Geesthachts Hafenrand putzt sich heraus. An der Promenade kann vom Elbblick bis zur Hafenbrücke flaniert werden, die Wohnbebauung Richtung Westen schreitet voran. In den allermeisten Fällen sind es Eigentumswohnungen, die in bester Lage ans Wasser gesetzt werden. Nun braut sich Ärger zusammen. Wird es im Hafen zu schön für Berufsschiffe? Das jedenfalls vermutet Rainer Sieberns, Geschäftsführer von Sieberns und Stepanowicz. Seit Herbst 2016 liegen seine Tauchschiffe zwischen den Arbeitseinsätzen am Anleger vor der Hafencity. „Leider stellen wir nicht nur im Hafen Geesthacht die Tendenz fest, zugunsten von hochwertiger neuer Wohnbebauung oder gastronomischer Ansiedlungen das Gewerbe aus Hafengebieten zu verdrängen“, sagt er.

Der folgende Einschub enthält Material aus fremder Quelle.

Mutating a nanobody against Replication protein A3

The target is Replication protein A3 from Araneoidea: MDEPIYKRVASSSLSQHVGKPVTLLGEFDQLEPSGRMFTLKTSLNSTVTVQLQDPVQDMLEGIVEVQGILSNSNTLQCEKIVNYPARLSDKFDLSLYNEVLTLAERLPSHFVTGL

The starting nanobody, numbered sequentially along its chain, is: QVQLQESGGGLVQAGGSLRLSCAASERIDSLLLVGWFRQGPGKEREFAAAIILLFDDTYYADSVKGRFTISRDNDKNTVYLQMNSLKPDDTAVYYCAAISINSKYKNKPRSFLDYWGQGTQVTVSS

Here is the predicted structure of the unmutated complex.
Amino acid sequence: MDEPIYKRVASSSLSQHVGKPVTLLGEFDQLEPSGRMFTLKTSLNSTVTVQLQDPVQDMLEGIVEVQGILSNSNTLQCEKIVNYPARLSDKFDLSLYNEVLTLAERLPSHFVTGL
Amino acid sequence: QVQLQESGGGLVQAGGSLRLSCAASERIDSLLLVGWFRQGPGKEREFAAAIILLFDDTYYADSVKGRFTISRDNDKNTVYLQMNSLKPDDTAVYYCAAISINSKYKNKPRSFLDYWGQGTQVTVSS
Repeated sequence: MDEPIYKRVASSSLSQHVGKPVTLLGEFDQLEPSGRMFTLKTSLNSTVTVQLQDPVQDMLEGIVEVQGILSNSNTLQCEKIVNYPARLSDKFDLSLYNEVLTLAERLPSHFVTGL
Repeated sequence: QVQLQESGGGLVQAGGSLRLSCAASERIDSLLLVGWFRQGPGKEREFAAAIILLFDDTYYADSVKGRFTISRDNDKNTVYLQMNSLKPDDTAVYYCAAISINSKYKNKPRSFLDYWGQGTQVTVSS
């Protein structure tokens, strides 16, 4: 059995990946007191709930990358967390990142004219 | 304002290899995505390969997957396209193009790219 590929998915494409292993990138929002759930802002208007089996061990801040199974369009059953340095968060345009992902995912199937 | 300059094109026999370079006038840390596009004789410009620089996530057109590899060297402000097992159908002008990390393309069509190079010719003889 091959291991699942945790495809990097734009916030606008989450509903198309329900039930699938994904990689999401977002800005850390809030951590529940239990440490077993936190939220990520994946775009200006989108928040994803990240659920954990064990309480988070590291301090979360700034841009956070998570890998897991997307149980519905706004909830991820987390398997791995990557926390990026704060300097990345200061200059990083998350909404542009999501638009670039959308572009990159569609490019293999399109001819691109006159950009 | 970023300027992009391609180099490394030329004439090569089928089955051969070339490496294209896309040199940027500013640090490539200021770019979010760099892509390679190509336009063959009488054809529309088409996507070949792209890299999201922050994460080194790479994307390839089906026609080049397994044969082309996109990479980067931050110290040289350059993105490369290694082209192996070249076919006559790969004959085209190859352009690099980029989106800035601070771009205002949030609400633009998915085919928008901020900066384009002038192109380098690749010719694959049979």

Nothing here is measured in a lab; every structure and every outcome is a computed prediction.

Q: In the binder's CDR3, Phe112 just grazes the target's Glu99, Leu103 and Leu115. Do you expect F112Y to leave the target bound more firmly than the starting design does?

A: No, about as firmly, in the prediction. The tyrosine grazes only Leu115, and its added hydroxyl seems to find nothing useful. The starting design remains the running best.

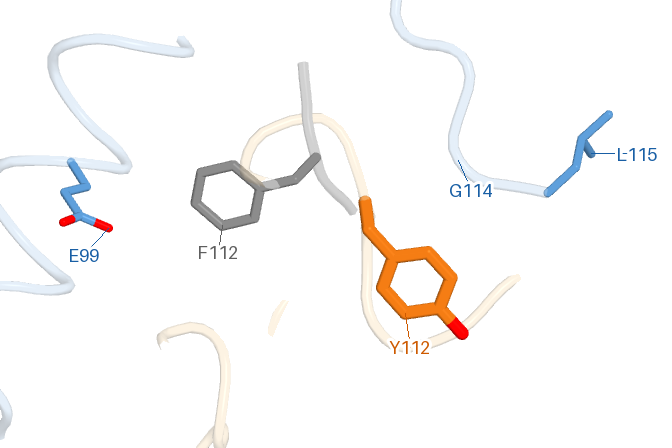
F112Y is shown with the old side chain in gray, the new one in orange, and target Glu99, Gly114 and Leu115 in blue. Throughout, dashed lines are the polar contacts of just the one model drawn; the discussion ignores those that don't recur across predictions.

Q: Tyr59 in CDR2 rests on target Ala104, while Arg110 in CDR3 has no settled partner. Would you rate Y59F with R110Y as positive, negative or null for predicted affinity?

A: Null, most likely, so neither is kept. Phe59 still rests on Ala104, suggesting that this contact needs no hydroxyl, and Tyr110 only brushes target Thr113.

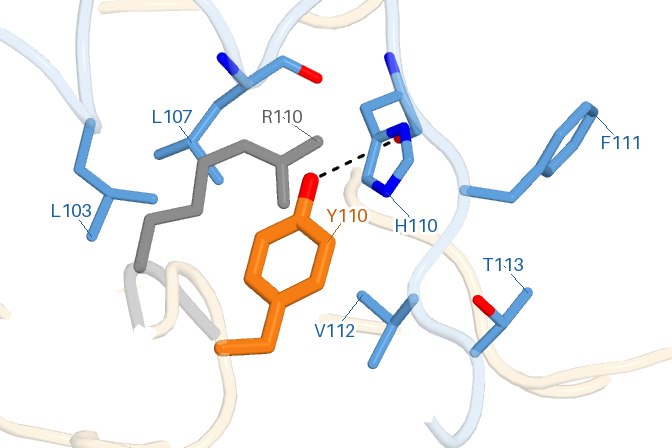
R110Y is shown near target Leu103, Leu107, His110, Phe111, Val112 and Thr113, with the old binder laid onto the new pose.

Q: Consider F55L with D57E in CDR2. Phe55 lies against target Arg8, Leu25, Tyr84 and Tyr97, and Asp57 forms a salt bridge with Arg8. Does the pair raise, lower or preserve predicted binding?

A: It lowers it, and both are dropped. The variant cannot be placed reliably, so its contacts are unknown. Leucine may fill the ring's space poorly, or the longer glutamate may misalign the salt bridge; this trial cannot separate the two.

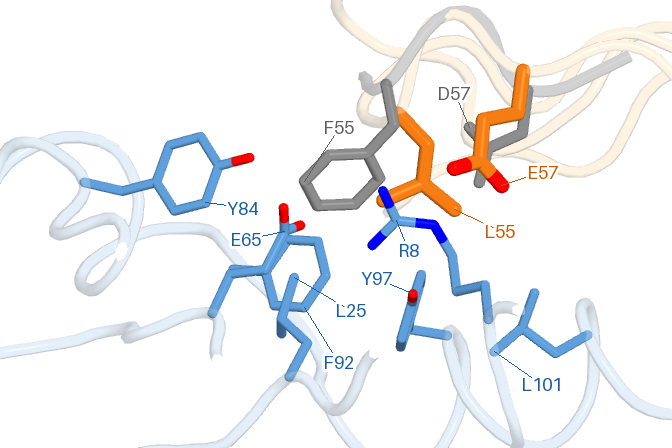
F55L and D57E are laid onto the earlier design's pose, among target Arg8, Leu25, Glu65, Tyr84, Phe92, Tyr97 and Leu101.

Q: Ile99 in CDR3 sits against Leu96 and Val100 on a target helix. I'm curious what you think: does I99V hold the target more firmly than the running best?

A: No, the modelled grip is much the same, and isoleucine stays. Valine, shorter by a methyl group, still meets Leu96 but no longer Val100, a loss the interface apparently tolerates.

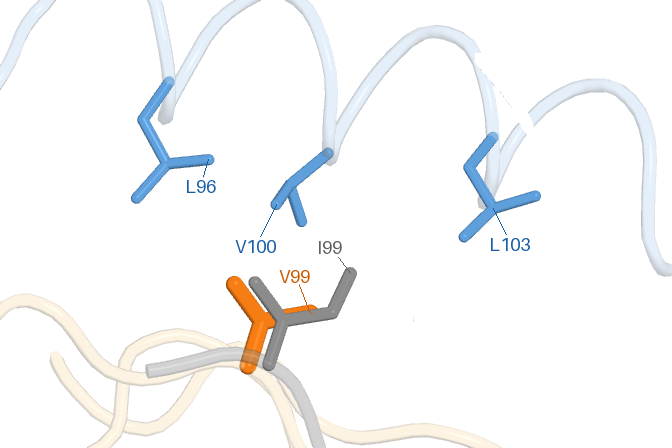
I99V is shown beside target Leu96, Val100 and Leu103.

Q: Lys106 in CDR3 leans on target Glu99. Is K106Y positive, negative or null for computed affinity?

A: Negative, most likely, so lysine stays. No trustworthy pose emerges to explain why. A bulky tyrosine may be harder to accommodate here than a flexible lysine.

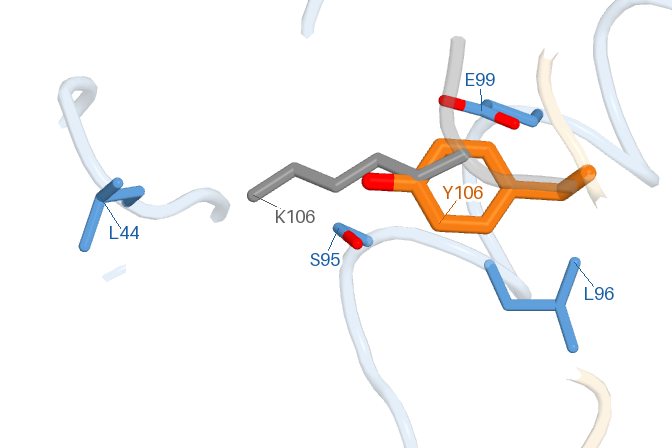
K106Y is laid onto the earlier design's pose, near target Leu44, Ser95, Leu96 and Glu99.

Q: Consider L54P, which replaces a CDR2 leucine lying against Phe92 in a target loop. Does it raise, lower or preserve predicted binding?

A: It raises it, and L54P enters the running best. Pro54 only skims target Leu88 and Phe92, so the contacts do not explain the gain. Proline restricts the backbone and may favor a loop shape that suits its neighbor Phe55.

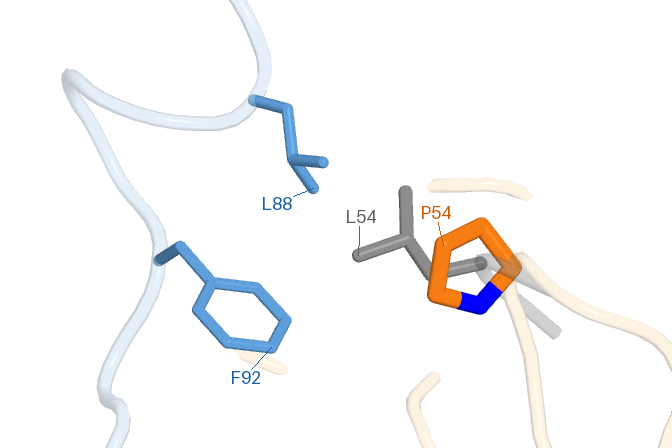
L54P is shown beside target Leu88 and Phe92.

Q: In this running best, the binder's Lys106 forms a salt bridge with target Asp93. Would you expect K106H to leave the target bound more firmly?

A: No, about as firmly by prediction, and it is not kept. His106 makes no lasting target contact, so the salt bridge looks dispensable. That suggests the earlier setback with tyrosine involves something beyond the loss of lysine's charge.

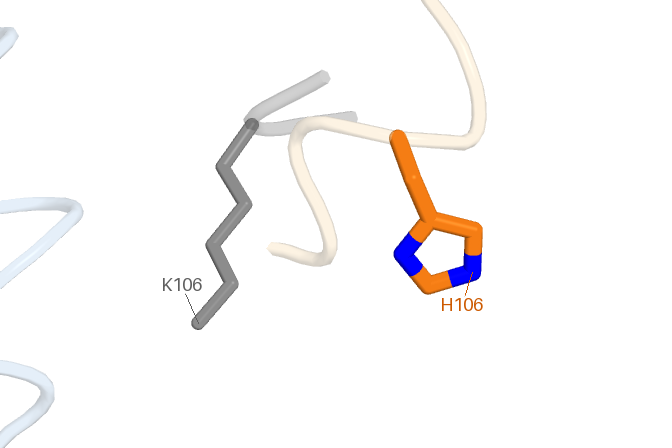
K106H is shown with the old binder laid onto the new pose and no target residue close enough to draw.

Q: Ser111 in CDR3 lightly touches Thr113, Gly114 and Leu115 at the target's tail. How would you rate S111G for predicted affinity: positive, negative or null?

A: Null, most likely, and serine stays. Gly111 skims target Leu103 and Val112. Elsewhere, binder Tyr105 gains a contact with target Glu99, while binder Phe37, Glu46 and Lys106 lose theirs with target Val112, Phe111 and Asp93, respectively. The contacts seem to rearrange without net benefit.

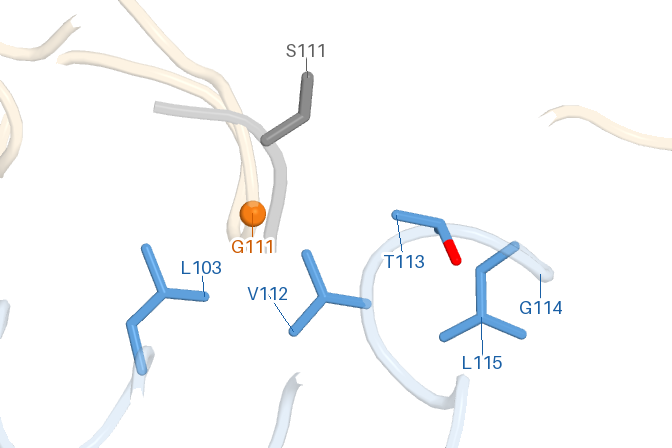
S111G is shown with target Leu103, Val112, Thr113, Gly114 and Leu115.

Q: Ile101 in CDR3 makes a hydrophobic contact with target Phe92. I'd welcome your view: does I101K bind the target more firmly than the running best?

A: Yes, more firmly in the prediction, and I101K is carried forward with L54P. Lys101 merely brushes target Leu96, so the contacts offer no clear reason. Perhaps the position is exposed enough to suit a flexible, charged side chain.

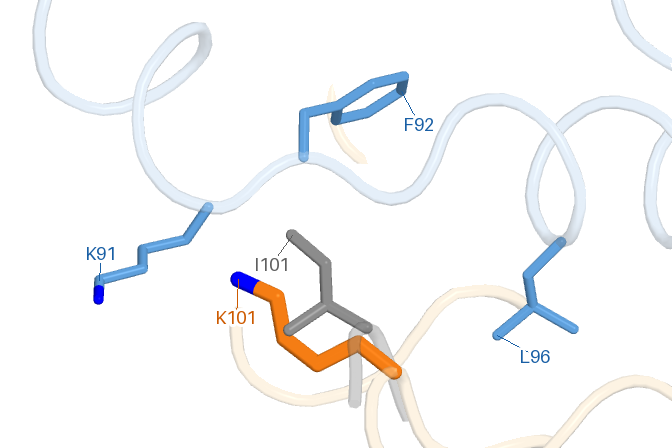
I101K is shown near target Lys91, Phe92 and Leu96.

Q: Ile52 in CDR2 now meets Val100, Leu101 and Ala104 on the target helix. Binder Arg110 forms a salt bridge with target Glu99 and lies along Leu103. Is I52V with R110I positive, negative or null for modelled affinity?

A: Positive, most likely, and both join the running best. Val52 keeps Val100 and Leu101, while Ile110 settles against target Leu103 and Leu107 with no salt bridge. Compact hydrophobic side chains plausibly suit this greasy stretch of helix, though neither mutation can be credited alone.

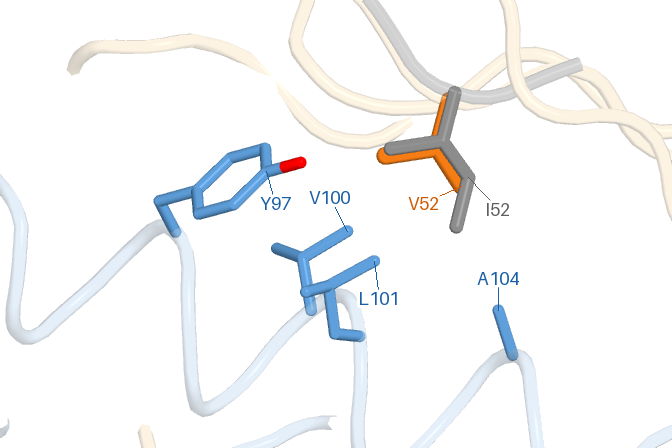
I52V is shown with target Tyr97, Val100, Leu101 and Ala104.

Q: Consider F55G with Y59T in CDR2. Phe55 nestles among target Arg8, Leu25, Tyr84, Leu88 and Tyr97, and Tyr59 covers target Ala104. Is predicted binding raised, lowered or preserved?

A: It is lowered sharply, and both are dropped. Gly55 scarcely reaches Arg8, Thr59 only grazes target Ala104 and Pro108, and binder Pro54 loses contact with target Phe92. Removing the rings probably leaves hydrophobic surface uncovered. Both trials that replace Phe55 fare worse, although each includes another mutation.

Die Schiffe liegen teils auf Höhe des Pier 3, teils im alten Werfthafen. Nun soll Schluss sein. „Bei Anmeldung unserer Schiffe für die Jahresliegegebühren Mitte Januar 2023 erhielten wir die Aufforderung, bis zum 1. Mai die Fahrzeuge zu entfernen. Aufgrund dieser sehr kurzfristigen Zeitspanne hatten wir der Stadtverwaltung vorgeschlagen, alle Geräte in den alten Werfthafen zu verlegen, dort würden sie weder Gäste des Pier 3 stören noch sonstige Anwohner, auch das wurde uns verwehrt“, berichtet Geschäftsführer Rainer Sieberns. Gründe seien nicht mitgeteilt worden. Der Kommunalhafen befindet sich im Eigentum der Stadt Geesthacht. Rainer Sieberns betont: „Unsere Schiffe verursachen zu keiner Zeit außerhalb normaler Arbeitszeiten Emissionen in Form von Lärm oder Staub, es laufen weder Maschinen oder Generatoren während der Nacht oder an den Wochenenden. Wir haben nie gehört, dass sich jemand belästigt gefühlt hat.“
„Die Schiffe waren zuerst da, es ist doch ein Hafen“
Sind es also Ausblicke wie der auf einen Schwimmponton mit einem Bagger darauf, den Bewohner in der Hafencity als störend empfinden? Ein Anwohner der ersten Stunde, der namentlich nicht genannt werden möchte, hält das nicht für abwegig: „Das kann ich mir schon vorstellen. Ich meine aber, die Schiffe waren zuerst da. Sie gehören doch dazu, es ist ein Hafen“, äußert er Unverständnis. In diese Kerbe schlägt auch Hans-Werner Madaus (SPD). Er hatte das Thema in Form eine Anfrage an die Stadtverwaltung in die Öffentlichkeit gebracht. „Wir sollten nicht vergessen, dass es immer noch ein Hafen ist. Die Leute, die da hingezogen sind, wussten das“, sagt Madaus und hält es für sinnvoll, mit Verwaltung und Politik eine Beratung über die Zukunft des Hafens zu führen. „Es gibt keine klare Linie, wie sollen Unternehmer da planen?“, meint er.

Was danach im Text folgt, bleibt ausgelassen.